8 1-2: Bildad from Shuhah was next to speak: “How can you keep on talking like this? You’re talking nonsense, and noisy nonsense at that.” (The Message)
8 1-2: Then Bildad the Shuhite answered: “How long will you say these things, and the words of your mouth be a great wind?: (NRSV)
Is Bildad already tired of listening to Job use so many words? Is he frustrated because Job’s stream of consciousness is hard to follow and all over the map? I feel you, Bildad, but you better get comfortable. We are here for a while.
Maybe Bildad is just more direct by nature. Maybe Bildad hopes that telling Job the obvious truth without sugar coating it will bring Job to his senses. Bildad thinks he understands Job’s problem, and he is confident that he knows how to fix it:
8: 4-7: It’s plain that your children sinned against him—otherwise, why would God have punished them? Here’s what you must do—and don’t put it off any longer: Get down on your knees before God Almighty. If you’re as innocent and upright as you say, it’s not too late—he’ll come running; he’ll set everything right again, reestablish your fortunes. Even though you’re not much right now, you’ll end up better than ever. (The Message)
8: 4-7: If your children sinned against him, he delivered them into the power of their transgression. If you will seek God and make supplication to the Almighty, if you are pure and upright, surely then he will rouse himself for you and restore to you your rightful place. Though your beginning was small, your latter days will be very great. (NRSV)
Didn’t Job always worry that his kids had done something wrong? How can you be certain that you’ve burned enough meat to make up for uncertainty? Is this a tender spot for Job? Wouldn’t Job have some sort of niggling in his brain that Bildad might be right? What if?
And if, if, you can be innocent and upright, God will save the day like a superhero, reestablishing your fortunes and restoring you to your rightful place. Is that the goal here? Fortunes and a rightful place? And is that how this works? Maybe that was the OT understanding, but it sure doesn’t feel like that’s the way things are in the world today.
Bildad also works in an intergenerational theme, indicating that Job’s pain was caused by his children and going on to say that his answers can be found with his ancestors. On some level, he’s probably not wrong.
Bildad compares our little lives to spider webs, gossamers, plants and weeds. Small things in nature that are object lessons in our human experience. He reminds Job that Job will laugh again.
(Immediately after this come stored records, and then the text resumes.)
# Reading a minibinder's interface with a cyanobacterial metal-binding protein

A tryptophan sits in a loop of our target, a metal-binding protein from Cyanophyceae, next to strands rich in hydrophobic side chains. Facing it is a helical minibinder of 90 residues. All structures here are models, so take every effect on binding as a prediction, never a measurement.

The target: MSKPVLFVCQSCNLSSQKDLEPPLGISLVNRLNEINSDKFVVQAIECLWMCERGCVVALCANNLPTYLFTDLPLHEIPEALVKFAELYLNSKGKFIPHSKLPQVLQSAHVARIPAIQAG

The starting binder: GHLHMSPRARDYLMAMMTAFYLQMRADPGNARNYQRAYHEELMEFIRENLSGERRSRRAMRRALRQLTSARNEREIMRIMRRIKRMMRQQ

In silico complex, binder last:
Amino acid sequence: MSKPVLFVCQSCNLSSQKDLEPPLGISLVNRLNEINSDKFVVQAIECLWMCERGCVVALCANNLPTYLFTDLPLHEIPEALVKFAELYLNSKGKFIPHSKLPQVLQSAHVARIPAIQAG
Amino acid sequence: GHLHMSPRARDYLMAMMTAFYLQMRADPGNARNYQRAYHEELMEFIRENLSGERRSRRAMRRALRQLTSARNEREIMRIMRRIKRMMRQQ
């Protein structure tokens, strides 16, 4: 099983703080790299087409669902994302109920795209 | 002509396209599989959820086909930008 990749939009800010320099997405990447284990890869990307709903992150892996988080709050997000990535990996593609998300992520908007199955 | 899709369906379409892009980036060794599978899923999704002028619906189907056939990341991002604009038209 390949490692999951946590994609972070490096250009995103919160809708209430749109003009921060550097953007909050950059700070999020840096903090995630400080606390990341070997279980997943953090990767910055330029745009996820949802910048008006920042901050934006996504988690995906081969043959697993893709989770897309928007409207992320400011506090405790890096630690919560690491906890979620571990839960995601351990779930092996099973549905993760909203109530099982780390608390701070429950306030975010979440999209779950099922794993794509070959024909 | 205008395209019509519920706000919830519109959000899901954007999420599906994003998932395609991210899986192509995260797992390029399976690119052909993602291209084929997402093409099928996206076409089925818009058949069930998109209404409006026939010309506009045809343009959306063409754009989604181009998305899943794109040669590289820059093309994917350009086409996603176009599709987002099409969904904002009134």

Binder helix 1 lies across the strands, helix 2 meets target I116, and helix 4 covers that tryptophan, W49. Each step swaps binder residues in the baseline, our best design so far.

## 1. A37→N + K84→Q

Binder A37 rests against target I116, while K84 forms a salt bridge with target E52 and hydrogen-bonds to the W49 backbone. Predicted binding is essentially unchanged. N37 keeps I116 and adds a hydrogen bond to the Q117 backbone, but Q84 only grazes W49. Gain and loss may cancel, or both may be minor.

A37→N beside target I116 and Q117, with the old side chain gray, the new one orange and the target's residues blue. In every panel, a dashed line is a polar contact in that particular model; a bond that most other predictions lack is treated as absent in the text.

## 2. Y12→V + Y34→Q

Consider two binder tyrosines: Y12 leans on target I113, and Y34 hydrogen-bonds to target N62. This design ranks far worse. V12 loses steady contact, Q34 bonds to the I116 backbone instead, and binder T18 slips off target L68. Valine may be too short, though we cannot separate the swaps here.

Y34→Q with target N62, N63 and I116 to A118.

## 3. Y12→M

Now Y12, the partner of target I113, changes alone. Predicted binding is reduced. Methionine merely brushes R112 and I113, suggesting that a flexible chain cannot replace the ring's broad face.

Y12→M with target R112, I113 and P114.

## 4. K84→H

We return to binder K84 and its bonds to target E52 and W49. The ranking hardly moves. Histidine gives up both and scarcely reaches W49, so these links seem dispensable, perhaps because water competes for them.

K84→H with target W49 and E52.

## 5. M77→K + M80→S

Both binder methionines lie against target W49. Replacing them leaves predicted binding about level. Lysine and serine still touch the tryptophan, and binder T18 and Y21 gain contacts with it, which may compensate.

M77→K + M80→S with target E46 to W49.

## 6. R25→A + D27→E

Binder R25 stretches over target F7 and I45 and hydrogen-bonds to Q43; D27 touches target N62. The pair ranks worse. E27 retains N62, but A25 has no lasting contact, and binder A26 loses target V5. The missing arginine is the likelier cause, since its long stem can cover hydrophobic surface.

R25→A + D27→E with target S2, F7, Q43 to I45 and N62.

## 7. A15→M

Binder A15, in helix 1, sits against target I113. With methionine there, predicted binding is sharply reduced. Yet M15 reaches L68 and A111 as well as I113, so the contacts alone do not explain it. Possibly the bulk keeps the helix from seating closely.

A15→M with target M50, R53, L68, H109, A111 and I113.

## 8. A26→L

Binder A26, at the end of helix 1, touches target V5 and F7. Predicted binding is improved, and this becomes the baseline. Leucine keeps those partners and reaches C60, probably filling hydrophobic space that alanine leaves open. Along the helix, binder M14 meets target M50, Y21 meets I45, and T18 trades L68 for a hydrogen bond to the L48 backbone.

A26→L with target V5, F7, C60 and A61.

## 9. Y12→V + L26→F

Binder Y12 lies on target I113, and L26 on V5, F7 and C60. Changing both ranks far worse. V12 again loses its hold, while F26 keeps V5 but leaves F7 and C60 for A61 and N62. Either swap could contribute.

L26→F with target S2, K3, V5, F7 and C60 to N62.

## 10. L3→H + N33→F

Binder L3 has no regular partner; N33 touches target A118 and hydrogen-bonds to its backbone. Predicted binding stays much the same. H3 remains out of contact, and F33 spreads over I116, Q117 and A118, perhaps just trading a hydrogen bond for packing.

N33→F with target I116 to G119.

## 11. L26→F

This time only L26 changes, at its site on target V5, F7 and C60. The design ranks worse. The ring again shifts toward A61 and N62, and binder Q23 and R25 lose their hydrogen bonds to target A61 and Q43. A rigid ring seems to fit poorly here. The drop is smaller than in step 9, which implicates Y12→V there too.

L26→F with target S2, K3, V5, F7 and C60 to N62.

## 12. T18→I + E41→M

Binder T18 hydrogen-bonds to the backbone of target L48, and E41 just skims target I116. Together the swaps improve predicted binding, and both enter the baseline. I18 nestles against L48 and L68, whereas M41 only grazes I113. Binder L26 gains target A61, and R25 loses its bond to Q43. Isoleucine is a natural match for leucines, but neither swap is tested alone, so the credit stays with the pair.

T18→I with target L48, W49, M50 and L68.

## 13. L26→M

Job, of course, isn’t having it. Job spends the next two chapters (9 and 10) telling Bildad about how Job is blameless and treated poorly. He talks about how God is powerful and doesn’t care and there’s no sense or justice in the world. Job reiterates that he hates his life and wishes he’d been stillborn. There’s much talk of bitterness and being mistreated without cause.
What I find interesting, though, is that where Bildad leaned on small, delicate examples, Job goes big. Stars and oceans. Mountains. Earthquakes. Ships under full sail, eagles plummeting to snatch their prey. Job thinks of God as big and powerful; perhaps that is why Job fears the Lord so much.
The juxtaposition between the delicate and the mighty strikes me. Job seems much more into grand. He had it good in a grand way, and now he has it bad in a grand way. And in his grand bad times, he seems to have totally forgotten about the grand good times. Maybe the point is that God is grand and Job is grandiose.